═══ RECORDS PROVIDED ═══

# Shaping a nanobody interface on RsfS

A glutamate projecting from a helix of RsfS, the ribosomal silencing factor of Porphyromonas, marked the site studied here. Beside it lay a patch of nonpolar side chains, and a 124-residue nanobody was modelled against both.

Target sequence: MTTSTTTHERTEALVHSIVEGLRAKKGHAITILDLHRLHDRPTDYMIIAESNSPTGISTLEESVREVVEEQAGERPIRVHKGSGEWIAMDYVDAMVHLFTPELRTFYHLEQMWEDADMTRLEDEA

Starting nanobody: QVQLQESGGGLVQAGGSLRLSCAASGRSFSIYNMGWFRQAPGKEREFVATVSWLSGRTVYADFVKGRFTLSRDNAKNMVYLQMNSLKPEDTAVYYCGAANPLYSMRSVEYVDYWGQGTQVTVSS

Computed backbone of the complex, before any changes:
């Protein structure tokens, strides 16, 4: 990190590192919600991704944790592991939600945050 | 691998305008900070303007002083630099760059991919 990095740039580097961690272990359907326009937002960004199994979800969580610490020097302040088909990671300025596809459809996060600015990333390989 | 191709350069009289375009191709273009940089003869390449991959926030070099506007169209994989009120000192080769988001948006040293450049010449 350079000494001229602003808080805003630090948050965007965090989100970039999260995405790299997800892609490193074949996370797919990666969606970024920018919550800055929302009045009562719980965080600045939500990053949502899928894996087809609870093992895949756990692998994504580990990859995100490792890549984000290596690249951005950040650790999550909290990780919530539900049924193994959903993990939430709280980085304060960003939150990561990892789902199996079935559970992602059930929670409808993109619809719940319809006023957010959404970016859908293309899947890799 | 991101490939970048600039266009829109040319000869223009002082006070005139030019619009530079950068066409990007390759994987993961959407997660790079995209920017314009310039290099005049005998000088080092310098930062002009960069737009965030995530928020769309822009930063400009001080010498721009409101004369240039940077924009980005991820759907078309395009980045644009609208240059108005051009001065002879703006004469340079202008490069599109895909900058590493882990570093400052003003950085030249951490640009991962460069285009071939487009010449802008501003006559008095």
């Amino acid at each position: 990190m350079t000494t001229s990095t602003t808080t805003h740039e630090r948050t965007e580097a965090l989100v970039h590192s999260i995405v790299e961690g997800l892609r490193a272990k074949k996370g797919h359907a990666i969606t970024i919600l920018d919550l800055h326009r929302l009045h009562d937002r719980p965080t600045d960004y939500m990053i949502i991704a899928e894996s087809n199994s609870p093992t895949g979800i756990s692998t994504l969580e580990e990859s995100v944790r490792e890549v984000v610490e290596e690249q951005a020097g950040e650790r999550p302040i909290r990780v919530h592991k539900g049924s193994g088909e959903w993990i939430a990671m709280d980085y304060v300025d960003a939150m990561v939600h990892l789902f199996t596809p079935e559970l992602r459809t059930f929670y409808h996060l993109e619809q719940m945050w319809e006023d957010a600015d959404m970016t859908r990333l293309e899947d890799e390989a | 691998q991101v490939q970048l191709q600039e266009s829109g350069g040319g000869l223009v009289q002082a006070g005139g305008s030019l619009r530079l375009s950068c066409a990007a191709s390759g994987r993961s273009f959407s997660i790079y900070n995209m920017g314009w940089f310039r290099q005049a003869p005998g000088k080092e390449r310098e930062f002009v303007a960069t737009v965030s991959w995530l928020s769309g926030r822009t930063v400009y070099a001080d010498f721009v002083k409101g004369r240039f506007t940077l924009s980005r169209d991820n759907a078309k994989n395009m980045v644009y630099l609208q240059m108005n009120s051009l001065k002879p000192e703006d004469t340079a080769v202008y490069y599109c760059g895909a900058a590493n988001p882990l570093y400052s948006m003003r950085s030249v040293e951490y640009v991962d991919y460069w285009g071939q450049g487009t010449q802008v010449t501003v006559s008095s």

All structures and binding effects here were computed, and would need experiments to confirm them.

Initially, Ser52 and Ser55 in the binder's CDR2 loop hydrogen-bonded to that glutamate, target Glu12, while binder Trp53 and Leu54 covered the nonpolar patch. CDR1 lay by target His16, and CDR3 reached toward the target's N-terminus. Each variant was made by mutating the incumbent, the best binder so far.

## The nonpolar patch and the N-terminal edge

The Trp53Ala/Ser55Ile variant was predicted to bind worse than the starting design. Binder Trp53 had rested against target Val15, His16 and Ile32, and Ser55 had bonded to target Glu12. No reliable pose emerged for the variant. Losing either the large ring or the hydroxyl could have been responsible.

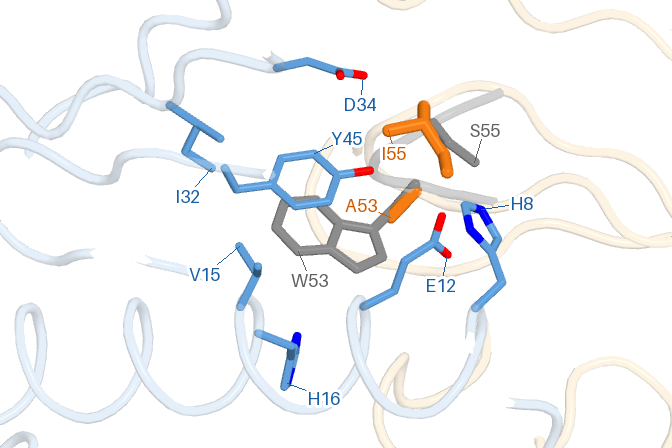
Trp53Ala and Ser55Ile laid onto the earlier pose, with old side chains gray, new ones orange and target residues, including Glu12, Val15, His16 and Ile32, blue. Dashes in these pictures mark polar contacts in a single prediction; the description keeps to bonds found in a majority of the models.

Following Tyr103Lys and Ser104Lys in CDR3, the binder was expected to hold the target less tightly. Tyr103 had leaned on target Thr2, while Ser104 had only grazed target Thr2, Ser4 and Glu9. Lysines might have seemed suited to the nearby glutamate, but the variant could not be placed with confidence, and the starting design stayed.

═══
═══ RECORDS PROVIDED ═══

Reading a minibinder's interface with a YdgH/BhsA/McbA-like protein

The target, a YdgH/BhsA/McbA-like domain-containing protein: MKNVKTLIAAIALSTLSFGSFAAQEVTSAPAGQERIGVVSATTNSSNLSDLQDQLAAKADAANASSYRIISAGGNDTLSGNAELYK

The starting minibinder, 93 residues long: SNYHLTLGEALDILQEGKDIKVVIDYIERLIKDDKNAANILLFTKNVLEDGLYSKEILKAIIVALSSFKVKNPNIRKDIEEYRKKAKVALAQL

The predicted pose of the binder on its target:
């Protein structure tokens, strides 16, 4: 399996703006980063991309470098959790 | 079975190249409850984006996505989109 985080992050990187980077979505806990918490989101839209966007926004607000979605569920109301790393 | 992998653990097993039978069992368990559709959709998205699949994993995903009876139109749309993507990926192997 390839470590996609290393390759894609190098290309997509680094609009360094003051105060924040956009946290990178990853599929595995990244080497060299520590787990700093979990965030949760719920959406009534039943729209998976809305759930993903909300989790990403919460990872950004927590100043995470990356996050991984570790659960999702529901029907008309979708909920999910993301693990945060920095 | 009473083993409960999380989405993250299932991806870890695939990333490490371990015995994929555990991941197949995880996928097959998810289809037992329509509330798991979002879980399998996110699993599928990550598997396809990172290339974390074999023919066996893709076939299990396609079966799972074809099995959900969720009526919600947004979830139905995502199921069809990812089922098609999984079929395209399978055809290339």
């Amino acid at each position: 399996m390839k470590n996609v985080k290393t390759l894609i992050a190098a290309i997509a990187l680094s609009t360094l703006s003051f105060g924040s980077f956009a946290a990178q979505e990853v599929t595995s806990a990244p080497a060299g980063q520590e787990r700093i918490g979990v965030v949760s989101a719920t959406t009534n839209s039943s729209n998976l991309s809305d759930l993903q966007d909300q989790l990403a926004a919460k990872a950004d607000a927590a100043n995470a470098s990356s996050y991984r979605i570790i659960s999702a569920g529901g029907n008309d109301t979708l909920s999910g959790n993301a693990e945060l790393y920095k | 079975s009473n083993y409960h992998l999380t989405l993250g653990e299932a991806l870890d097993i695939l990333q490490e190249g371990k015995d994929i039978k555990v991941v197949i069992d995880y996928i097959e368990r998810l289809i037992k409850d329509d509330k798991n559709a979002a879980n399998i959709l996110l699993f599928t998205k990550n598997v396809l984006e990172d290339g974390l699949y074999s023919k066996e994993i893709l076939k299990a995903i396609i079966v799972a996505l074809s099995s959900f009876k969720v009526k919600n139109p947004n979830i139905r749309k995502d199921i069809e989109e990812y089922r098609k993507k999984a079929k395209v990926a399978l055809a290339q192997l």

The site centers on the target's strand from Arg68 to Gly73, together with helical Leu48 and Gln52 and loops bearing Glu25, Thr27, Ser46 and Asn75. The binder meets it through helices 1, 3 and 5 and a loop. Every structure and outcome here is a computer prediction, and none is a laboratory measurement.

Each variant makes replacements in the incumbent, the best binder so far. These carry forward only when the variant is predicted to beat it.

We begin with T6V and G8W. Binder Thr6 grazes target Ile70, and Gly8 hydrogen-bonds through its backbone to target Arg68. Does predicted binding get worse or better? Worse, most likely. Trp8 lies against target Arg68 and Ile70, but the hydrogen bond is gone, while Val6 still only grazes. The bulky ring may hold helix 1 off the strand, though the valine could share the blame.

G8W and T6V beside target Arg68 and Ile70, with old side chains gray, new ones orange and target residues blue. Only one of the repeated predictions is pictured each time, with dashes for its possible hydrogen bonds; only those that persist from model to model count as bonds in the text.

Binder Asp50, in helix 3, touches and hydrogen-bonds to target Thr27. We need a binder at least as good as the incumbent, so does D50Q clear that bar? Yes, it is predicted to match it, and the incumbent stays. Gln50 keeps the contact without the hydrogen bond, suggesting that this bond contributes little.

═══
═══ RECORDS PROVIDED ═══

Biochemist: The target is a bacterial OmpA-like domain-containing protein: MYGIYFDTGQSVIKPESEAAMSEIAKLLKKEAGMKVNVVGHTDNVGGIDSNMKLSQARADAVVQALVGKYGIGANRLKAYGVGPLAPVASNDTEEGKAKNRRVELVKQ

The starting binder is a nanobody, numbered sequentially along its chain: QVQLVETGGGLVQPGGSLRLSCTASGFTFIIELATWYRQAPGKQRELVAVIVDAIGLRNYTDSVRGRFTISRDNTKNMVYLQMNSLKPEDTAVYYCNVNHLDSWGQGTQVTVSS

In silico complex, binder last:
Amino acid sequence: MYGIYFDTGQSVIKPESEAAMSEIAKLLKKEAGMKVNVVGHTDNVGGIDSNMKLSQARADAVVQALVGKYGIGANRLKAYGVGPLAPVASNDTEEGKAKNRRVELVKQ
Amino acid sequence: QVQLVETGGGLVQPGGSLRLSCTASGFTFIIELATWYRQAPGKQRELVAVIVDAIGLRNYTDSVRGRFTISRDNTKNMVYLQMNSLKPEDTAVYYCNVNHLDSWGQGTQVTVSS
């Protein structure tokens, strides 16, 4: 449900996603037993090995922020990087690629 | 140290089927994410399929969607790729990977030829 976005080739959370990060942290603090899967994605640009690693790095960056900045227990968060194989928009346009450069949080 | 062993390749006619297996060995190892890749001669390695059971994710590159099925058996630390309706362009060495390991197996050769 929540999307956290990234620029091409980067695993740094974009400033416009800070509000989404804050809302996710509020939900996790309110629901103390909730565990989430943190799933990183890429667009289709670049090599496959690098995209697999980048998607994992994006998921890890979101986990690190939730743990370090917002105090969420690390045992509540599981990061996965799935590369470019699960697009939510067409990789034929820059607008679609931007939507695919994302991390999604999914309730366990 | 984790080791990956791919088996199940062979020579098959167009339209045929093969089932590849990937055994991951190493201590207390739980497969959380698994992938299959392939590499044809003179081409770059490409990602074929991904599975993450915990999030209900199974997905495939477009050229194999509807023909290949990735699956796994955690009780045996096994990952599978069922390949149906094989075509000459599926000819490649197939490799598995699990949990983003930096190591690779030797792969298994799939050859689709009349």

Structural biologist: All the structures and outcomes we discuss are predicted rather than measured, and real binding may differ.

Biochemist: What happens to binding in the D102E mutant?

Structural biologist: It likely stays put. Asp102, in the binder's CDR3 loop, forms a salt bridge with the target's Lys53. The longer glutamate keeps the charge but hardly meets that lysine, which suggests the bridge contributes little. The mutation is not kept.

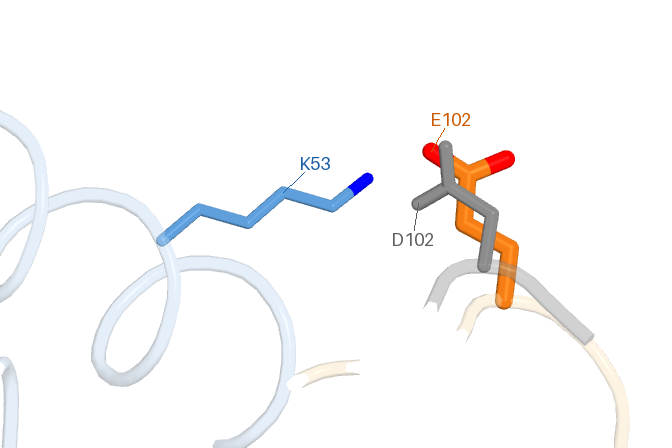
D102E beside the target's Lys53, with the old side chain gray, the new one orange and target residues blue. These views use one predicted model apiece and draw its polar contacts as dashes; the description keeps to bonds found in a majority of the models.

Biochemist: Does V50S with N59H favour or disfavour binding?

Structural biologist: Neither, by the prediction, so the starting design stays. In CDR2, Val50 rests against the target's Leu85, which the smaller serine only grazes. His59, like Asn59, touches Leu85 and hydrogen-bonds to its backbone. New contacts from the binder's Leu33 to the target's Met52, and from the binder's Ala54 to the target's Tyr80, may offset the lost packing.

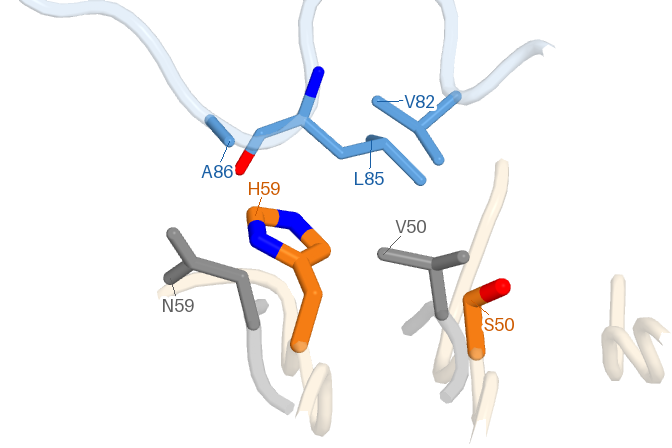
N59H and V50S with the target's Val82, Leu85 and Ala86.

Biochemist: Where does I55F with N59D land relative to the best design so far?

═══

REQUIRED WORK:
For this exercise, reproduce exactly the lines of the records above from the one with "Biochemist: Does V50S" up to and including the one with "Biochemist: Where does", without pictures.

ANSWER SECTION:
Biochemist: Does V50S with N59H favour or disfavour binding?

Structural biologist: Neither, by the prediction, so the starting design stays. In CDR2, Val50 rests against the target's Leu85, which the smaller serine only grazes. His59, like Asn59, touches Leu85 and hydrogen-bonds to its backbone. New contacts from the binder's Leu33 to the target's Met52, and from the binder's Ala54 to the target's Tyr80, may offset the lost packing.

N59H and V50S with the target's Val82, Leu85 and Ala86.

Biochemist: Where does I55F with N59D land relative to the best design so far?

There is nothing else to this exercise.